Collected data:
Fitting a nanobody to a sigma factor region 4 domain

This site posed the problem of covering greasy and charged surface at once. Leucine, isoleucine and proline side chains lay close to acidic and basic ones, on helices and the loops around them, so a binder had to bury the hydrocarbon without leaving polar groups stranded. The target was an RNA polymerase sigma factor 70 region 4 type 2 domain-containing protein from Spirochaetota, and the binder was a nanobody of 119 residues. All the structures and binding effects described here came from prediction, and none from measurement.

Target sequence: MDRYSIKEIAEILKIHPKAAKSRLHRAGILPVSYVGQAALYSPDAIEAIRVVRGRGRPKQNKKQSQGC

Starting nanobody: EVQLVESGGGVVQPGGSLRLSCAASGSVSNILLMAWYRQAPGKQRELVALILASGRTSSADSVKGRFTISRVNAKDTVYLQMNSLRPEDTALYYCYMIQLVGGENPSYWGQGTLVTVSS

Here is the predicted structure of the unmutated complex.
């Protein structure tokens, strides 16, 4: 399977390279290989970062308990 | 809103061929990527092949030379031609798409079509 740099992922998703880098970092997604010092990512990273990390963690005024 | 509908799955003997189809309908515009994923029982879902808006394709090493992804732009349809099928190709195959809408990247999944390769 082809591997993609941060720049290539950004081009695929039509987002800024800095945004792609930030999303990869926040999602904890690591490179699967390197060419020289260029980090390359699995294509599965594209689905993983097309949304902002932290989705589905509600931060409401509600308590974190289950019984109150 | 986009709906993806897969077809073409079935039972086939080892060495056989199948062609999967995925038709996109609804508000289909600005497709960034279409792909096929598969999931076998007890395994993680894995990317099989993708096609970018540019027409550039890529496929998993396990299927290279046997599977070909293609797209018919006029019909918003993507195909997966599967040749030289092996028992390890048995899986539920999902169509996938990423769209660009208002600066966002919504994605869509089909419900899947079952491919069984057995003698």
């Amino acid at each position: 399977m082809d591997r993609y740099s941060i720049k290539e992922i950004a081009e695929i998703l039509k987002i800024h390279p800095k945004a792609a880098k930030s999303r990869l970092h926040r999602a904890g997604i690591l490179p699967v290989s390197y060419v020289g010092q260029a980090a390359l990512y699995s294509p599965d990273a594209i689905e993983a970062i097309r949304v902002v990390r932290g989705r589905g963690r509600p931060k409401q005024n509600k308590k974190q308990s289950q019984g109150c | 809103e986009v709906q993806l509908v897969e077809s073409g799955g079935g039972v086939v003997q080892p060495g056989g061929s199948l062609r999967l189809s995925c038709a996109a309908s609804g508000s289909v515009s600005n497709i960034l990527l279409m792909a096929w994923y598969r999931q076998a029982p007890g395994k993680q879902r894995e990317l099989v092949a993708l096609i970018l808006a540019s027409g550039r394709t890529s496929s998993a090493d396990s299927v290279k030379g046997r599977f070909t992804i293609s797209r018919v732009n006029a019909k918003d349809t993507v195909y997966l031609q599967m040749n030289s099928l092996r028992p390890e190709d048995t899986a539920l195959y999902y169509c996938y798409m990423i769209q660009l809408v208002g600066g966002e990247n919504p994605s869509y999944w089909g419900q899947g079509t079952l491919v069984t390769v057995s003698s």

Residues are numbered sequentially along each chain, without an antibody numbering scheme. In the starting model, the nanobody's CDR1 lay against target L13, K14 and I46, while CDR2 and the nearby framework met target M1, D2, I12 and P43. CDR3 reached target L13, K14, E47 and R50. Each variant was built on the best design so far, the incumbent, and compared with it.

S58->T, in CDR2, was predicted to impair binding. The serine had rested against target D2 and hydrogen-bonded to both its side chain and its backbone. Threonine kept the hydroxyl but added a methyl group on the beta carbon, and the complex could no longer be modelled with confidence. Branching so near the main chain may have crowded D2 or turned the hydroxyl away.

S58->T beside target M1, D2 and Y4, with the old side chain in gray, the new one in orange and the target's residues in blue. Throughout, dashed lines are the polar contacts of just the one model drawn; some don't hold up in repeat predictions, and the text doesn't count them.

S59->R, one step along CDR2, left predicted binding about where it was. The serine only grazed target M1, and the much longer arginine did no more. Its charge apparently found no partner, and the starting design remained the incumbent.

* Activity *
Count the lines in the records above that hold the word "complex", and give only that number.

* Finished exercise *
2